- [HOW TO COMPLETE THIS TASK]
Exactly the lines below from the line with "2. Leu21Arg, also" through the line with "5. Leu21Gln, in" must make up the answer, both ends included and pictures left out.

┌──

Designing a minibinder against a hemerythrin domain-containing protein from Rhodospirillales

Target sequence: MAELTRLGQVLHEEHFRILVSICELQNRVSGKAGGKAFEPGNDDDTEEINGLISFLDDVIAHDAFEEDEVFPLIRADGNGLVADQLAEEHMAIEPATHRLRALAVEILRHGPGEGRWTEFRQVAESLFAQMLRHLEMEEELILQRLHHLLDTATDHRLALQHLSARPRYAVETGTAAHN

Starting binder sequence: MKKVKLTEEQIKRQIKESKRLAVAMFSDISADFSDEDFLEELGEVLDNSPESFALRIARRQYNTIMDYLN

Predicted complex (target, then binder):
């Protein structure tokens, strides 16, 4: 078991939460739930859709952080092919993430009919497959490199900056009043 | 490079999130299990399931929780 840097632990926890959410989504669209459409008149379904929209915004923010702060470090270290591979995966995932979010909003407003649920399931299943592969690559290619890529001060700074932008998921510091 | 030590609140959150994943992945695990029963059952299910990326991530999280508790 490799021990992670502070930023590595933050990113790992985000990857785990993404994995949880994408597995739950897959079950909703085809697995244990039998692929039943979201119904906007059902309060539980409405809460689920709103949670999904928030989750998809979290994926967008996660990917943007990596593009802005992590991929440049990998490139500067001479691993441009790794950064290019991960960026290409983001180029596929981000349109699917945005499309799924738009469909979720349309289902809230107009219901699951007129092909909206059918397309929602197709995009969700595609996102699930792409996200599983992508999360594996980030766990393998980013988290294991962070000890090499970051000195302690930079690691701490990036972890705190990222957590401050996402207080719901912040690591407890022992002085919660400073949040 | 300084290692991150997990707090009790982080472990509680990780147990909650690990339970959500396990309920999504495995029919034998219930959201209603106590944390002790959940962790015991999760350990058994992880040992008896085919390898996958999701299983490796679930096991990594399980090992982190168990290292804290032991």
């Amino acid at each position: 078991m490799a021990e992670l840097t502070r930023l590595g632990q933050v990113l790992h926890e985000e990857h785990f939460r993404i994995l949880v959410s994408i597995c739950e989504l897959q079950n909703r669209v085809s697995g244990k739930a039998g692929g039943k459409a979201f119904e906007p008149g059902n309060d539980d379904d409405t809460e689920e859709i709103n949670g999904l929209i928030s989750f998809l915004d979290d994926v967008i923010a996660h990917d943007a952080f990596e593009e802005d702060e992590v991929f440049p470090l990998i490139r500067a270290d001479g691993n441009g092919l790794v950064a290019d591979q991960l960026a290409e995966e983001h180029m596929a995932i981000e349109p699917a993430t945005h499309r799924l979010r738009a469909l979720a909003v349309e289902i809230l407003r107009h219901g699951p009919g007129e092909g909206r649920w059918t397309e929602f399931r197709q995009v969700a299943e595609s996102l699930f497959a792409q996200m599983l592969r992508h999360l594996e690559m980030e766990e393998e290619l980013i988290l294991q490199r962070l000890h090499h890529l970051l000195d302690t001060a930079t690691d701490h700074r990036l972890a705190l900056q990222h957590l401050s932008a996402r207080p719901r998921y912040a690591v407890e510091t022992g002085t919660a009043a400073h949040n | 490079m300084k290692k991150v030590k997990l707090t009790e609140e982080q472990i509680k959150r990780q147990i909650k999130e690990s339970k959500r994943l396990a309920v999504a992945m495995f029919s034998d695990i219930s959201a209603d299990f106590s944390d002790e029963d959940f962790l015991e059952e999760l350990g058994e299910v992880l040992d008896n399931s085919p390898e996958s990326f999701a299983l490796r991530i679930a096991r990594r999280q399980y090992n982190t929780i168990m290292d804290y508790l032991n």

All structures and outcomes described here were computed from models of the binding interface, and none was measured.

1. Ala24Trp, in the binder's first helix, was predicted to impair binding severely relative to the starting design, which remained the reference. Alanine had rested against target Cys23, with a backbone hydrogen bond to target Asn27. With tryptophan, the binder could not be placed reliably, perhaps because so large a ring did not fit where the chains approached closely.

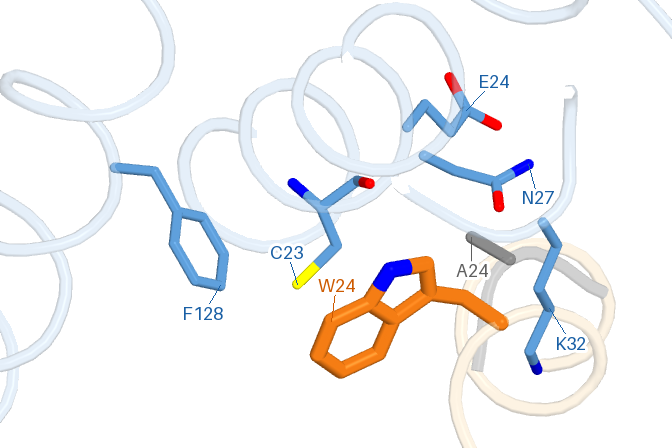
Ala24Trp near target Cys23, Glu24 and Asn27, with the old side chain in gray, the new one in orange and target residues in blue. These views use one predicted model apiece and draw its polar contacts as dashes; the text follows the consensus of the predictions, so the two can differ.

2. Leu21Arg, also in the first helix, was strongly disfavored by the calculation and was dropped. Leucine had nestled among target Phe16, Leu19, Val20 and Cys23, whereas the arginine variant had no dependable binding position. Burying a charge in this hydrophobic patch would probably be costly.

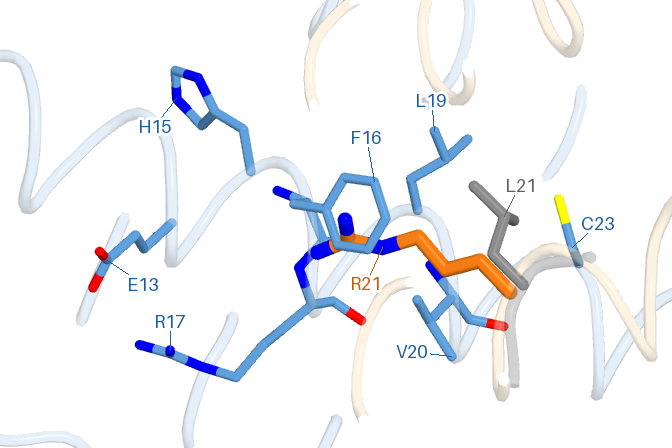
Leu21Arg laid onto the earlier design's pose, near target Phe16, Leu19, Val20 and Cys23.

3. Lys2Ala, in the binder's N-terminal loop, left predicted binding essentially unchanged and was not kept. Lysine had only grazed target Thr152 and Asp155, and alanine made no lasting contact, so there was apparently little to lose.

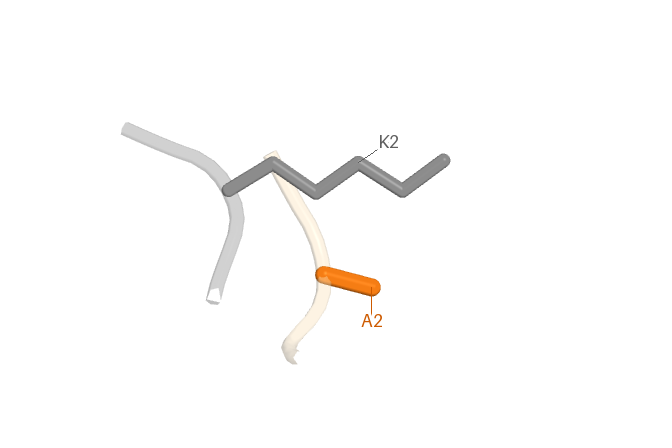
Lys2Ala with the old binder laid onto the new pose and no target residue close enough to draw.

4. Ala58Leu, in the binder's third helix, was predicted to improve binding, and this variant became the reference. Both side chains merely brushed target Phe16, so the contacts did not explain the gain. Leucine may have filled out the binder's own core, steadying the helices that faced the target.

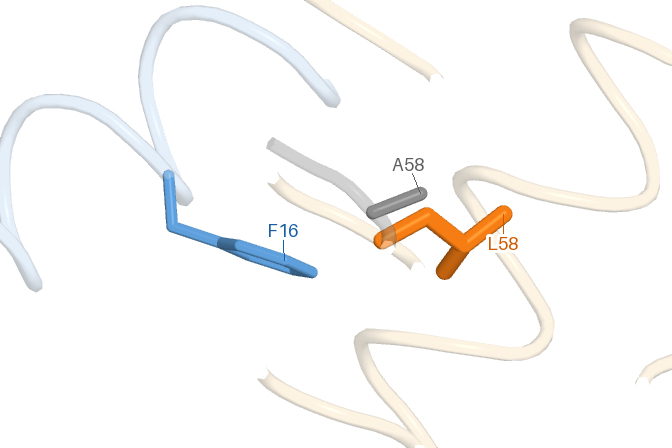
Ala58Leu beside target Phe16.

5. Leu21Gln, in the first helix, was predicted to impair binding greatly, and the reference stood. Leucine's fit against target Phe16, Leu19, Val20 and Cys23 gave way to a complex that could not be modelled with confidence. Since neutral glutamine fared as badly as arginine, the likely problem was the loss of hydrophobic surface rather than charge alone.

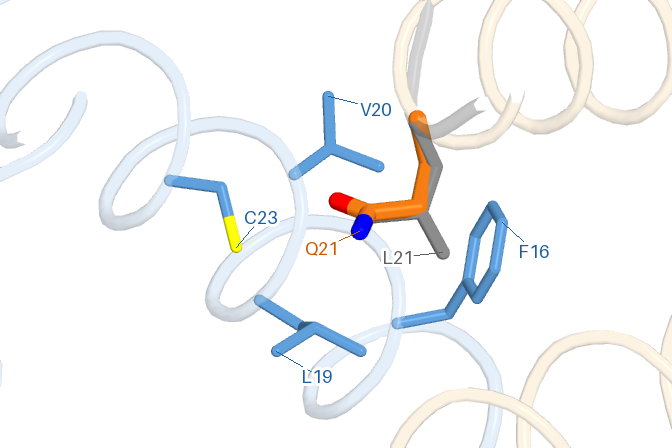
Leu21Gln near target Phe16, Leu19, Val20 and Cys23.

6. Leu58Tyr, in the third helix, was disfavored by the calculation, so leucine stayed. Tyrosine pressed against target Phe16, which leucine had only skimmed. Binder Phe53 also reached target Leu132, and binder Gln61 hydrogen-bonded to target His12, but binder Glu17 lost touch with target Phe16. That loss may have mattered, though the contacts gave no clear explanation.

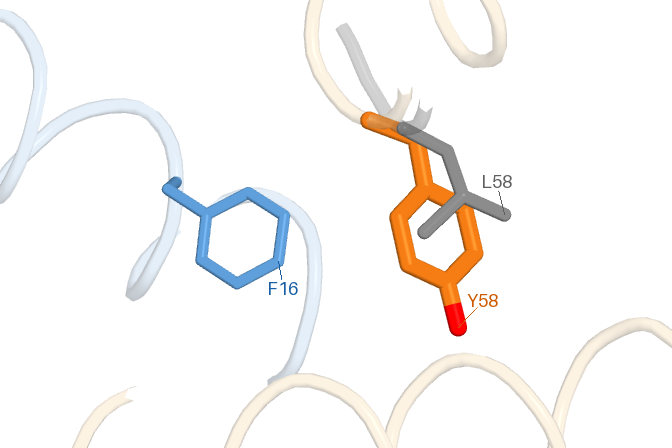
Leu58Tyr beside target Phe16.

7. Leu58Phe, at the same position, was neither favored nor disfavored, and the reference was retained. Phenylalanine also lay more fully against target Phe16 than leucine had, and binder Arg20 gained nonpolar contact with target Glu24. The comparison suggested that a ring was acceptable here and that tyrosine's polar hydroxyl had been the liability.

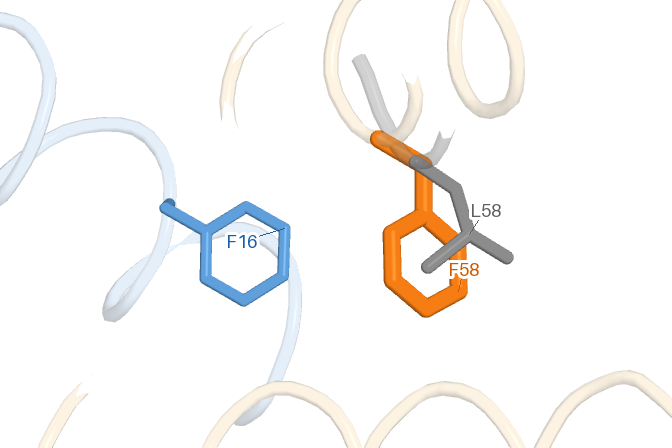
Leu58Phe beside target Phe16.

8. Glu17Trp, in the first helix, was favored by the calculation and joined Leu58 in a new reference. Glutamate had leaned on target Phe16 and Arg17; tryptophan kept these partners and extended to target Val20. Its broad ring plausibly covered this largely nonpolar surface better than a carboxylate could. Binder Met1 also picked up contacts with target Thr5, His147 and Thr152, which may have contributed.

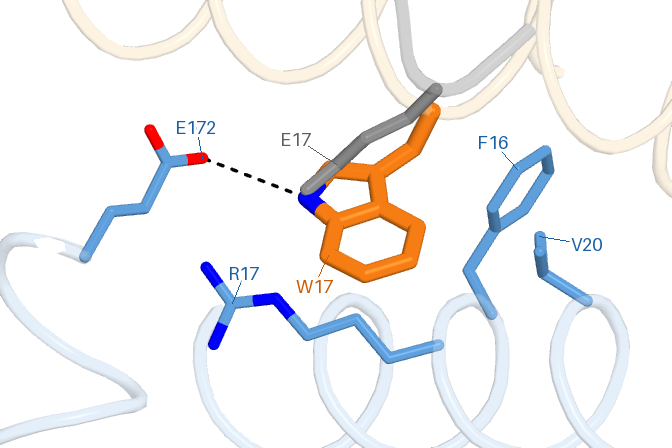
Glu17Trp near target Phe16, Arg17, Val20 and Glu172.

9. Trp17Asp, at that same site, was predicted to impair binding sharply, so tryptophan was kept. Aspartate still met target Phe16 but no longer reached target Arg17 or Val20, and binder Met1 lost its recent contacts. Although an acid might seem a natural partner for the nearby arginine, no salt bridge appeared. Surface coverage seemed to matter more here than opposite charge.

└──

- [ANSWER TO THIS EXERCISE]
2. Leu21Arg, also in the first helix, was strongly disfavored by the calculation and was dropped. Leucine had nestled among target Phe16, Leu19, Val20 and Cys23, whereas the arginine variant had no dependable binding position. Burying a charge in this hydrophobic patch would probably be costly.

Leu21Arg laid onto the earlier design's pose, near target Phe16, Leu19, Val20 and Cys23.

3. Lys2Ala, in the binder's N-terminal loop, left predicted binding essentially unchanged and was not kept. Lysine had only grazed target Thr152 and Asp155, and alanine made no lasting contact, so there was apparently little to lose.

Lys2Ala with the old binder laid onto the new pose and no target residue close enough to draw.

4. Ala58Leu, in the binder's third helix, was predicted to improve binding, and this variant became the reference. Both side chains merely brushed target Phe16, so the contacts did not explain the gain. Leucine may have filled out the binder's own core, steadying the helices that faced the target.

Ala58Leu beside target Phe16.

5. Leu21Gln, in the first helix, was predicted to impair binding greatly, and the reference stood. Leucine's fit against target Phe16, Leu19, Val20 and Cys23 gave way to a complex that could not be modelled with confidence. Since neutral glutamine fared as badly as arginine, the likely problem was the loss of hydrophobic surface rather than charge alone.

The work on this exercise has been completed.